CHANDLER, Raymond. The Little Sister. Boston: Houghton Mifflin Company. 1949.
8vo. Original red cloth with blue sword illustration to front board and blue lettering to spine with roughedge pages, with original illustrated dustjacket by Boris Artzybasheff; pp. [viii], 245, [3]; light indentation to head and tail of spine and foxing to top and foreedge, browning to endpapers; bright front panel of dustjacket with partially repaired marginal loss and short tears; "The Holliday Bookshop" label stamped to rear pastedown; a very good copy.
First American edition.
"…a big hard-boiled city with no more personality than a paper cup".
The Little Sister is the riveitng fifth installment in the case of famous private investigator, Philip Marlowe, and the first novel Raymond Chandler wrote after his stint as a screenwriter for Paramount.

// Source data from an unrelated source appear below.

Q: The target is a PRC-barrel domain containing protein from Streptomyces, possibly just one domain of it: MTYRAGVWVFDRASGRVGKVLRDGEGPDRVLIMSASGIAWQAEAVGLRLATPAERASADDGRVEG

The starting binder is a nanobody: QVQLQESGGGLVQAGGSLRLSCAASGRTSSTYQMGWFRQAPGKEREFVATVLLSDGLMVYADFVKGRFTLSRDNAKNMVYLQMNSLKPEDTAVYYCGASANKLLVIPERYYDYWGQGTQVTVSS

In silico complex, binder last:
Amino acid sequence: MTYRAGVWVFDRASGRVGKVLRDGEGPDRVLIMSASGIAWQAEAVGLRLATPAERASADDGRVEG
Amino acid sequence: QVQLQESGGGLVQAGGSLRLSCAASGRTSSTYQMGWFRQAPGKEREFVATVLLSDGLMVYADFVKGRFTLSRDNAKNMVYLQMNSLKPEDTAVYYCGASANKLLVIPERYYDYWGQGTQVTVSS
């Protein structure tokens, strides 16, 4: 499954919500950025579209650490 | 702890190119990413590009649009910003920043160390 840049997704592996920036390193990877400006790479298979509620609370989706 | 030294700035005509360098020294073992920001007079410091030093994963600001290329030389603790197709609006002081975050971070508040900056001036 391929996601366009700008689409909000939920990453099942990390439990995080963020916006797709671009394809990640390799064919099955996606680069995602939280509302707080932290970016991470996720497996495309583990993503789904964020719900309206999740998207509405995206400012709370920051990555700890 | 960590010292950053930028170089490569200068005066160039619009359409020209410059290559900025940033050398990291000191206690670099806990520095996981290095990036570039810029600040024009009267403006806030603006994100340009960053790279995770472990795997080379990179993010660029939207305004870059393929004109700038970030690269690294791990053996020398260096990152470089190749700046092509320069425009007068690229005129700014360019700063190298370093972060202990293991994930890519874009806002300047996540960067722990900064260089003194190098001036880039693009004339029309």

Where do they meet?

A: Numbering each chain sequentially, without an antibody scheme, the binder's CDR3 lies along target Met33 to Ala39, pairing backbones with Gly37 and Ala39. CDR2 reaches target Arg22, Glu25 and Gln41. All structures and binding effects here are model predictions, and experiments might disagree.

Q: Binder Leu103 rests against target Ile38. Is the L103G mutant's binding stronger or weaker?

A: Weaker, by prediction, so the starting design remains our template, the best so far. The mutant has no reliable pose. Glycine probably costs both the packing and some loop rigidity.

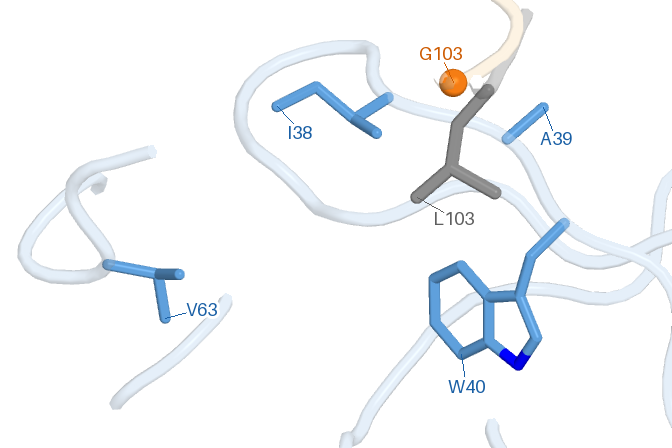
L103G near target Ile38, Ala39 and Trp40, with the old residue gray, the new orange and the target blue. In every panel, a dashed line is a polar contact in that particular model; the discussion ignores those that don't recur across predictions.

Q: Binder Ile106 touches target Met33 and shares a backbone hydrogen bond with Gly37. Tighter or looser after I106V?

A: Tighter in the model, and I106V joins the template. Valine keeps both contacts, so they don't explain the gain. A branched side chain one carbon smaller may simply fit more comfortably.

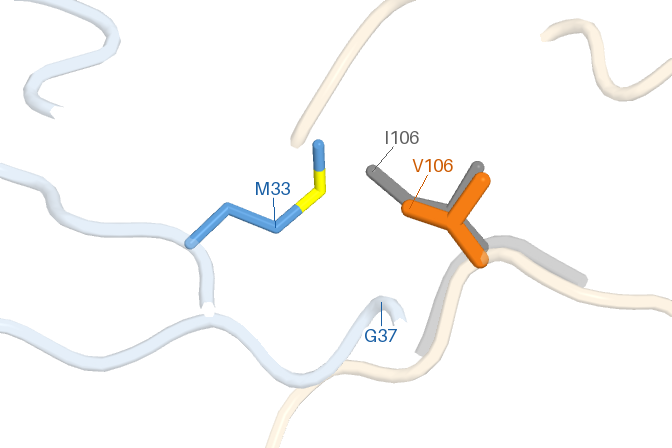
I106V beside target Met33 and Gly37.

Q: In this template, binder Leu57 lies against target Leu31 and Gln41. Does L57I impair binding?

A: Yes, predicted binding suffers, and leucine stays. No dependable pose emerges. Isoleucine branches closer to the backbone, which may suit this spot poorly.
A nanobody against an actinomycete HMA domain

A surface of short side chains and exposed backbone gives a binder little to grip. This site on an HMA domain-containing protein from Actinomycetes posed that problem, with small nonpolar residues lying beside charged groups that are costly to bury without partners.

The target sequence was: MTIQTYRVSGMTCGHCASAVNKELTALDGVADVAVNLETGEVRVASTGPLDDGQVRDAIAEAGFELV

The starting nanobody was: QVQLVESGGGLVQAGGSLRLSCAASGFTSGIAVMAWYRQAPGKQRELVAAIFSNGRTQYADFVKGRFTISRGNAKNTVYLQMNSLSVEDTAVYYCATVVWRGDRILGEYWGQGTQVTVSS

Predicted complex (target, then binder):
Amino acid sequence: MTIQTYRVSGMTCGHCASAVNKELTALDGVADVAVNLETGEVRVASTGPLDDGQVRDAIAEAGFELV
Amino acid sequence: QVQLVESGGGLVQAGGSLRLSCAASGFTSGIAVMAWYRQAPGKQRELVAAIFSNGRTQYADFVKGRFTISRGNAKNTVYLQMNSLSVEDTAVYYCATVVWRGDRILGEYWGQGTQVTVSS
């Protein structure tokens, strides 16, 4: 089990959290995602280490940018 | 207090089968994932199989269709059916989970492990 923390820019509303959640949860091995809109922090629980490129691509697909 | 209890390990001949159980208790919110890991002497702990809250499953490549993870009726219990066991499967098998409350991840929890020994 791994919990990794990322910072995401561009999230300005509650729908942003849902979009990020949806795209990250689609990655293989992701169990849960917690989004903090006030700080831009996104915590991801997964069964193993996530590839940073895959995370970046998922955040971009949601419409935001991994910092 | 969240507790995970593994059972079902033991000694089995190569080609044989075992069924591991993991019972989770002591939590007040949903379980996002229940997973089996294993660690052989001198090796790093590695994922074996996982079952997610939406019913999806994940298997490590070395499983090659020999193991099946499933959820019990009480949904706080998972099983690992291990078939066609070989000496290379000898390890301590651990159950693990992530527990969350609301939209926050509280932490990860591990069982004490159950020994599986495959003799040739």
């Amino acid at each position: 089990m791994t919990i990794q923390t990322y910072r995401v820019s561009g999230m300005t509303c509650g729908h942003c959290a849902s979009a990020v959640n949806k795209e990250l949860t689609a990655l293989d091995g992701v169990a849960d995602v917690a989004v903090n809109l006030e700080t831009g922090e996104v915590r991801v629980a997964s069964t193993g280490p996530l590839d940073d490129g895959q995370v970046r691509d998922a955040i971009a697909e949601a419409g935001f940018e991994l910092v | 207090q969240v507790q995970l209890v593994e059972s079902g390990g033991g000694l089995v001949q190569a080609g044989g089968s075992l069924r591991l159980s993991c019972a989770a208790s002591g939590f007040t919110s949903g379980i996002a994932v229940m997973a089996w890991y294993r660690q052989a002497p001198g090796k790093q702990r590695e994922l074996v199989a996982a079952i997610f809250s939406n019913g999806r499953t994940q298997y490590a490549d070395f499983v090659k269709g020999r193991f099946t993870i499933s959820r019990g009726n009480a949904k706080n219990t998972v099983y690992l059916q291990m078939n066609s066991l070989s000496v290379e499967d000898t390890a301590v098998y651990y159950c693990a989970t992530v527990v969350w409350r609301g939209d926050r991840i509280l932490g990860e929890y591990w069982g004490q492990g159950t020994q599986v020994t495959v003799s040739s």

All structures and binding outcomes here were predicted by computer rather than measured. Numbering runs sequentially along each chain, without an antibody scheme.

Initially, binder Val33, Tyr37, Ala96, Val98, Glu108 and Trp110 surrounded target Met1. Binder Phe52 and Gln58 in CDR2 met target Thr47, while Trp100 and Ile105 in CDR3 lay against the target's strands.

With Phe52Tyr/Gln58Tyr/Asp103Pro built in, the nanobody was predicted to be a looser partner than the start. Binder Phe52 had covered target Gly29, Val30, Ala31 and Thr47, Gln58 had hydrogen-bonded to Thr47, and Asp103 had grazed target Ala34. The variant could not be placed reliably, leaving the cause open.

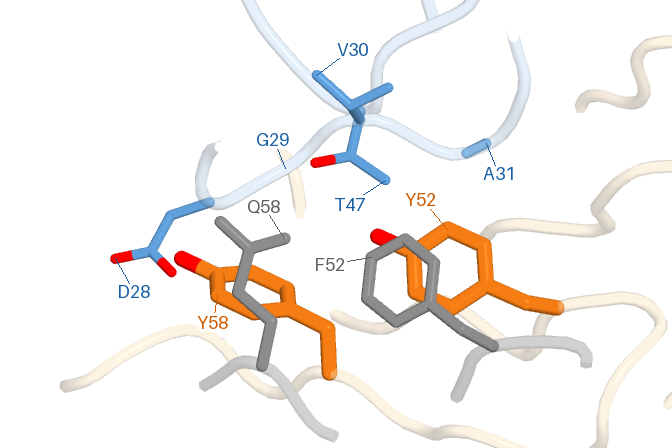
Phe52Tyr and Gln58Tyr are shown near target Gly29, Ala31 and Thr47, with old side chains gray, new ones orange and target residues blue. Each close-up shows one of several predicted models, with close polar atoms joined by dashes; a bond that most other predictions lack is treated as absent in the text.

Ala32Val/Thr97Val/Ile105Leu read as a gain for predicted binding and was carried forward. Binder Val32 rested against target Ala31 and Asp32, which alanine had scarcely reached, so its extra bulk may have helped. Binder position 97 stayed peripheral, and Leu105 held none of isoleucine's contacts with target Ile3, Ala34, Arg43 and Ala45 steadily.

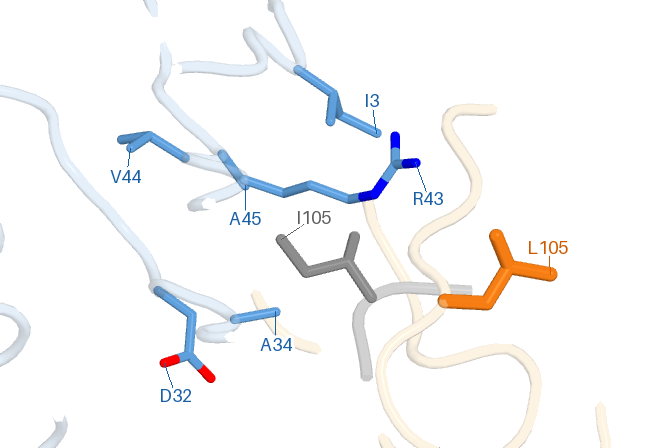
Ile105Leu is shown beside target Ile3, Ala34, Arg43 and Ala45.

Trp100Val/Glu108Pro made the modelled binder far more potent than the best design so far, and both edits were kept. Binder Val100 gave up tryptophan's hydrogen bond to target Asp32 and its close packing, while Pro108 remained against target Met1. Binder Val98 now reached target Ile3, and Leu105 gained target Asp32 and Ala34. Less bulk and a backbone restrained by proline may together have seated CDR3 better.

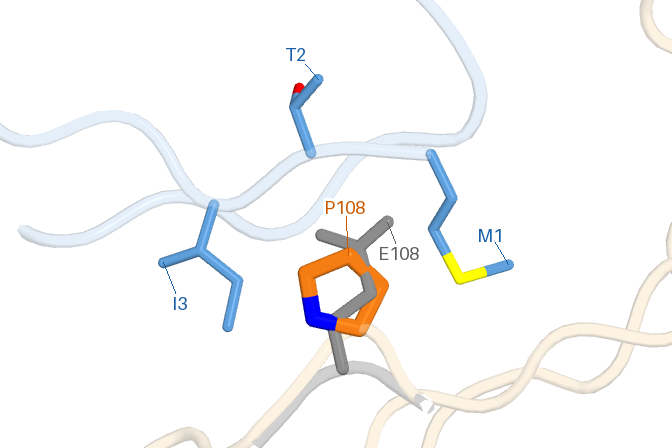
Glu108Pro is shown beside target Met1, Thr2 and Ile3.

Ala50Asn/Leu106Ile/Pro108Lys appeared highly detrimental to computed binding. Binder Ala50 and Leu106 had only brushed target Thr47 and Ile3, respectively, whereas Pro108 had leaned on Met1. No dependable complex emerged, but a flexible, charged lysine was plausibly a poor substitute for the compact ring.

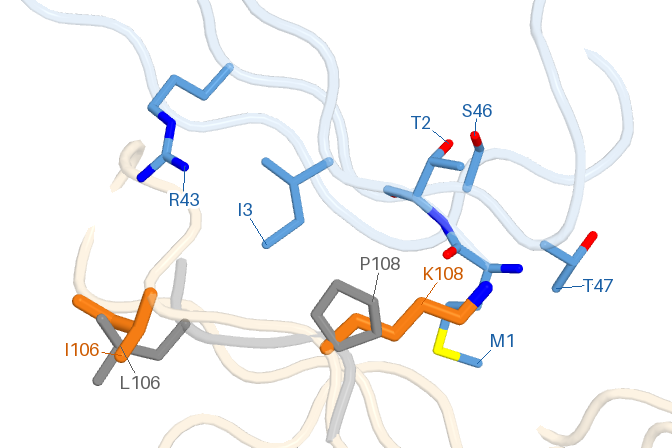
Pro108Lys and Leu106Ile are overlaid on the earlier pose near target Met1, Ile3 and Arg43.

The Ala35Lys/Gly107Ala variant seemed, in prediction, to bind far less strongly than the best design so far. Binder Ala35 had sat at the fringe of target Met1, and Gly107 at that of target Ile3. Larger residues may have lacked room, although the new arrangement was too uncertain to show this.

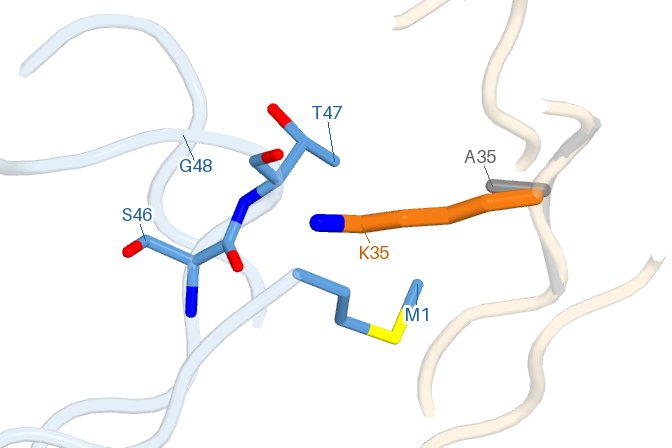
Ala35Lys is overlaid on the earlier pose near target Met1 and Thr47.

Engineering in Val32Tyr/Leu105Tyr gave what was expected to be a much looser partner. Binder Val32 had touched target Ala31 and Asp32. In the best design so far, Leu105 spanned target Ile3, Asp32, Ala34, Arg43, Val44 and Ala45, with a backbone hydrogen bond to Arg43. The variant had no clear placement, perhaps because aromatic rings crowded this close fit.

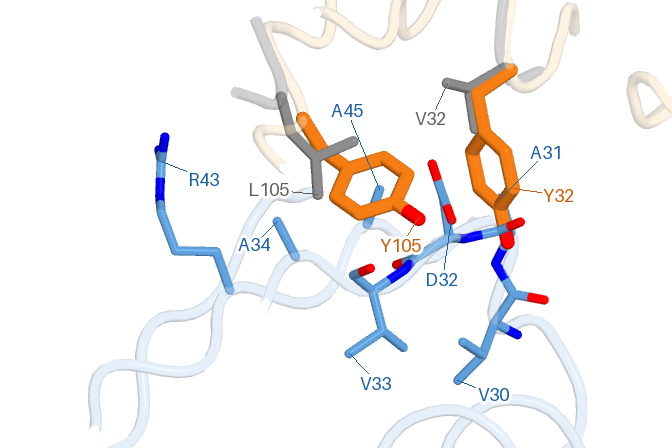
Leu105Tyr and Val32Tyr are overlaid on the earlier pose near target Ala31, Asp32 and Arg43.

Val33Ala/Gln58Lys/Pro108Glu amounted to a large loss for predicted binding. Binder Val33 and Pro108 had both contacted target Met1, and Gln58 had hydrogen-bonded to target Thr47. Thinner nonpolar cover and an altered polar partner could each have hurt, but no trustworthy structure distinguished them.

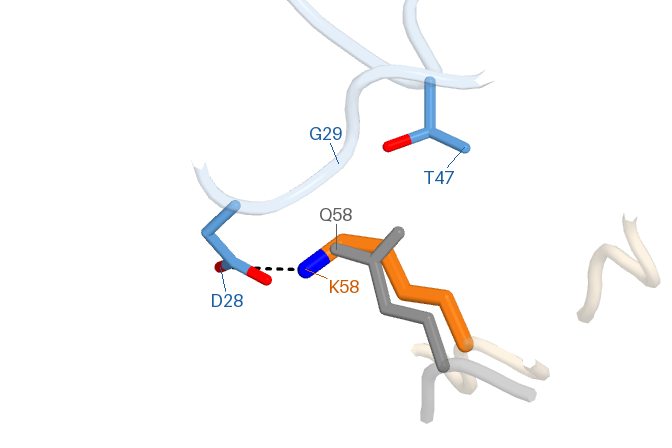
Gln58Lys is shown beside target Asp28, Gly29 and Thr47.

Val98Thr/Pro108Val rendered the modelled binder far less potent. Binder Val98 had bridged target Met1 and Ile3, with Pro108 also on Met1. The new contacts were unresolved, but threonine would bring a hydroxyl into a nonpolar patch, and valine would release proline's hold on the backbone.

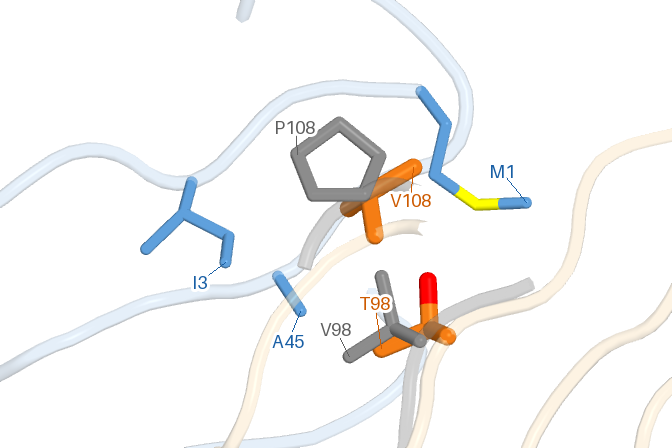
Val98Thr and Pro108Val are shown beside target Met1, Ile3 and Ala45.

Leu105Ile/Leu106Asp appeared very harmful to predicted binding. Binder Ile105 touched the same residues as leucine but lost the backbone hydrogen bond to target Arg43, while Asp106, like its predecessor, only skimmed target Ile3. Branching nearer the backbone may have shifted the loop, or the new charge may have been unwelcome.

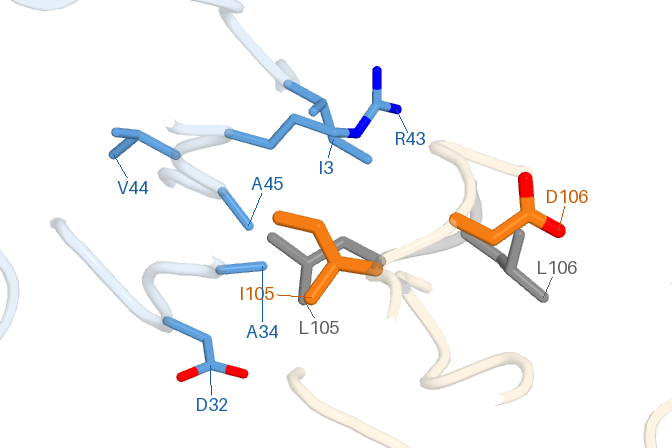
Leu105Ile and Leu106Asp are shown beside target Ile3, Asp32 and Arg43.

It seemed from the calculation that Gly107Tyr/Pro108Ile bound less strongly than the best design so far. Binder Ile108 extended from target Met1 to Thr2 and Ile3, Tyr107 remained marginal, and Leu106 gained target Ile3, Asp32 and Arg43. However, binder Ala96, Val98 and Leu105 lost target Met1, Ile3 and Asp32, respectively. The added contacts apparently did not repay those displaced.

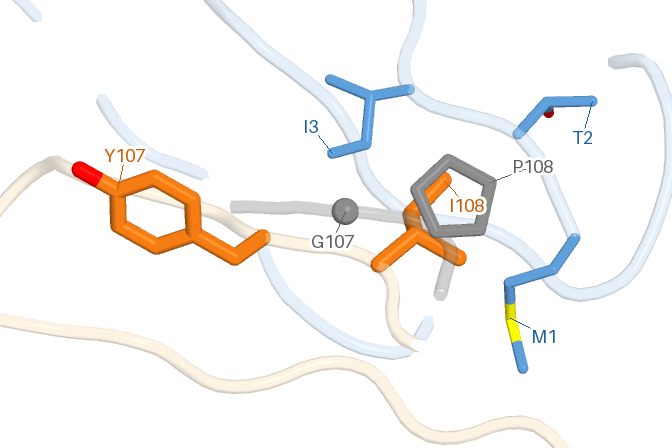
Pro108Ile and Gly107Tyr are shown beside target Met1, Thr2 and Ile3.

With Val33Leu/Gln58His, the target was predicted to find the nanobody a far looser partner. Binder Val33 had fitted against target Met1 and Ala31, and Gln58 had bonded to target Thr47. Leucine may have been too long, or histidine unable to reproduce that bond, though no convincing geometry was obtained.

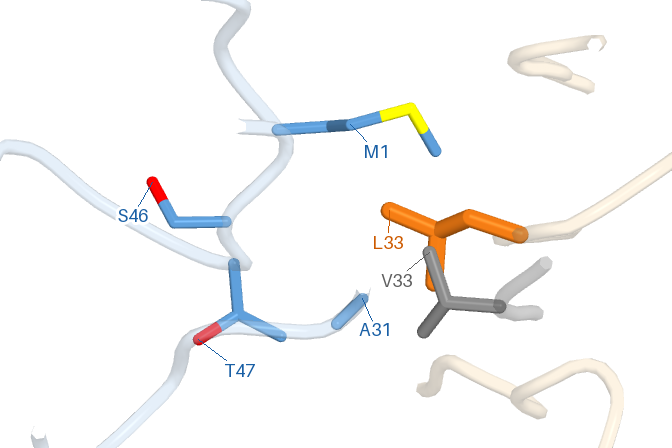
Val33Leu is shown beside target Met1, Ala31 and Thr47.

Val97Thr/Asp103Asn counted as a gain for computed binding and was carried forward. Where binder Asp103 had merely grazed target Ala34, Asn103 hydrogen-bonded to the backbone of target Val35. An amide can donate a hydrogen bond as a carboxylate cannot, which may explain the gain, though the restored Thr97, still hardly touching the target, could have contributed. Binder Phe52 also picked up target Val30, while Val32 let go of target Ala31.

It is fascinating in its fictionalisation of his life and experiences in Hollywood, as well as the way it exemplifies his disillusionment with the film industry and Los Angeles culture. Specifically his contempt for Billy Wilder who was his writing partner on the 1944 adaptation of Double Indemnity.
In a letter to the critc James Sandoe, Chandler was reported to have said: "The Little Sister was written in a bad mood".